After completing initial data collection, a coarsely trained model was used to classify existing samples and check the necessity of searching for each piece of data. The final training dataset contains approximately 3,400 samples requiring search and 1,600 samples that do not require search.

How Did the Experiments Perform?

MMSearch-R1-7B was trained based on the Qwen2.5-VL-7B model.

In knowledge-intensive VQA tasks such as FVQA-test and InfoSeek, MMSearch-R1-7B’s average accuracy was approximately 3% higher than that of traditional RAG baselines for similarly sized models, while its search ratio decreased by 32.9%. It also performed comparably to the RAG baseline of a 32B model.

Multimodal Models Learn "Search on Demand," Reducing Searches by 30% While Improving Accuracy: ByteDance & NTU New Research Optimizes Multimodal Model Search Strategies

After reinforcement learning training, the model improved its ability to optimize search content and process search results (left figure below: the RL-trained model’s performance in executing RAG workflows is superior to that of the original model), while also enhancing its ability to mine and utilize its inherent knowledge (right figure below: the model increased the ratio of correctly answering questions without searching).
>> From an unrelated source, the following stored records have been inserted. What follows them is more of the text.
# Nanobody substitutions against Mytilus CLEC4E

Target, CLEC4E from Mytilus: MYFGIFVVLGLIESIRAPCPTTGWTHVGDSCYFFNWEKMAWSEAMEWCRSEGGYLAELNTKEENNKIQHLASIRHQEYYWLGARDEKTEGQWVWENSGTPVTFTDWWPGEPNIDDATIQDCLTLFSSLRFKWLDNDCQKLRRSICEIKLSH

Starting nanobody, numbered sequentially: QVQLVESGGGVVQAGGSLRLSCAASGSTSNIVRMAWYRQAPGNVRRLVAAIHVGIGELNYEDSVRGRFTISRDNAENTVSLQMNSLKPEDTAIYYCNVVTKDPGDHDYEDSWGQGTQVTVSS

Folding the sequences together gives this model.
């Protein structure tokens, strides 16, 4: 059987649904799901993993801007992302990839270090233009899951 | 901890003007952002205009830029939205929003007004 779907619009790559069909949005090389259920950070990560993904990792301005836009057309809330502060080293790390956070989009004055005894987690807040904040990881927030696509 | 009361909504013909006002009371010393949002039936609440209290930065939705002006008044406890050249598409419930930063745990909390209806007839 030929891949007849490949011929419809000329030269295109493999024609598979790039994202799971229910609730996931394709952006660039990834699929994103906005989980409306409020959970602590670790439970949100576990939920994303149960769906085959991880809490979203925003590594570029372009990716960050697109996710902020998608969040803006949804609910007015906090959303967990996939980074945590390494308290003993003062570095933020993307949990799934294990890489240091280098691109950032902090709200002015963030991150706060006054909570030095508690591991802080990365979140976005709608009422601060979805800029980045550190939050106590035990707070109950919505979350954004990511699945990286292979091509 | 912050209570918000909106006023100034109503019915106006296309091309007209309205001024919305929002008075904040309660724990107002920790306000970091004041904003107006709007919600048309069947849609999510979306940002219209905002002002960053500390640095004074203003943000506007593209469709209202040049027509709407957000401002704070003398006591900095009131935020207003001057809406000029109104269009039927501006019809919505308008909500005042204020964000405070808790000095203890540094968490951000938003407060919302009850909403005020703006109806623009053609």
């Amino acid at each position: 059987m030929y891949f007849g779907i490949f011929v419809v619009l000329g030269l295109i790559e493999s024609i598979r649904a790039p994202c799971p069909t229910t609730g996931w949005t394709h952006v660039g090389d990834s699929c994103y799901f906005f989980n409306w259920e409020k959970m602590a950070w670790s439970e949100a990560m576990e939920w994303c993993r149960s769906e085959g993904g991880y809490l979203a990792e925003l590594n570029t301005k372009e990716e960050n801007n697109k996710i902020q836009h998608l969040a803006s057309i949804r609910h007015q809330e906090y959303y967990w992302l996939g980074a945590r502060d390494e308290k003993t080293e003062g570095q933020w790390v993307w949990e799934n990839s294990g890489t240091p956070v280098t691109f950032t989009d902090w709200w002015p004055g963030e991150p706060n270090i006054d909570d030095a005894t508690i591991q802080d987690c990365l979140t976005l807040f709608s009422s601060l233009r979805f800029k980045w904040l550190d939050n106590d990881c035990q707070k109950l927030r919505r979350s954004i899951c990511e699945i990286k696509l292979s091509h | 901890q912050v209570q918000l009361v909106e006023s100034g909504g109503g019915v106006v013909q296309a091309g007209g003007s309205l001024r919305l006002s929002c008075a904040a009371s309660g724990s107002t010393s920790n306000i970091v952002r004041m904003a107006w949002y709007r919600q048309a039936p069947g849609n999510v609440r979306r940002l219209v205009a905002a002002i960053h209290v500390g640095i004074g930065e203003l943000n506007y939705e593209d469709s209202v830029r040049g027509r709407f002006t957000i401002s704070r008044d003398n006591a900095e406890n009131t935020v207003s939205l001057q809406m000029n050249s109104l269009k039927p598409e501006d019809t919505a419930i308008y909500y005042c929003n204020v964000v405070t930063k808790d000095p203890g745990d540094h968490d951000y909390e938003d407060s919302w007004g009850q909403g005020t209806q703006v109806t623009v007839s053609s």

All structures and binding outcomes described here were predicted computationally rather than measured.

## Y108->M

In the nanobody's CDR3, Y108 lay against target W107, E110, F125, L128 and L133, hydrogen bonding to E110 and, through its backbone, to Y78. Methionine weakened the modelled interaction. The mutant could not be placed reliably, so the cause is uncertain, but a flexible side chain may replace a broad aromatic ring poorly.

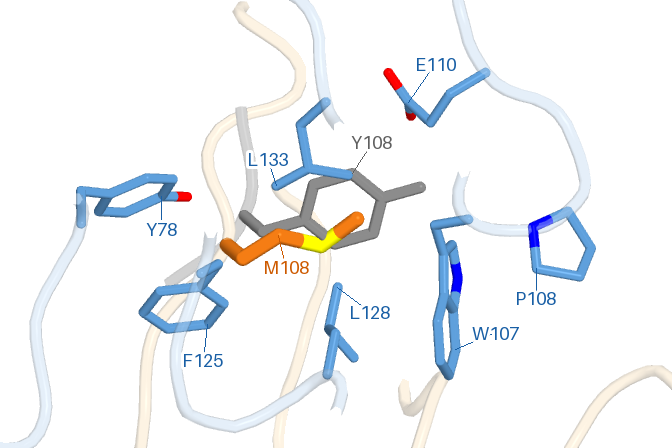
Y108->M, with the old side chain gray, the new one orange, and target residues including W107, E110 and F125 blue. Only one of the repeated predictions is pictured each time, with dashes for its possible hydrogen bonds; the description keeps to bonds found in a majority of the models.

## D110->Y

Multimodal Models Learn "Search on Demand," Reducing Searches by 30% While Improving Accuracy: ByteDance & NTU New Research Optimizes Multimodal Model Search Strategies

Reinforcement learning demonstrated greater potential than supervised fine-tuning, achieving larger performance gains with fewer training samples across all tasks (left figure below).

It also proved that balancing the data search ratio and incorporating a search penalty mechanism in the reward function helps shape the model’s on-demand search behavior during training (right figure below).

Multimodal Models Learn "Search on Demand," Reducing Searches by 30% While Improving Accuracy: ByteDance & NTU New Research Optimizes Multimodal Model Search Strategies

In summary, MMSearch-R1 is an innovative framework based on reinforcement learning that empowers large multimodal models to perform intelligent on-demand searches in real-world internet environments. This framework enables models to autonomously identify knowledge boundaries and subsequently choose image or text search methods to acquire necessary information, effectively reasoning over the search results.

The team stated that this research provides important insights for developing large multimodal models with real-world interaction capabilities, laying the foundation for building adaptive, interactive multimodal agents. As models continue to interact with the real world through more tools, it is expected that multimodal intelligence will achieve new leaps in reasoning and adaptability.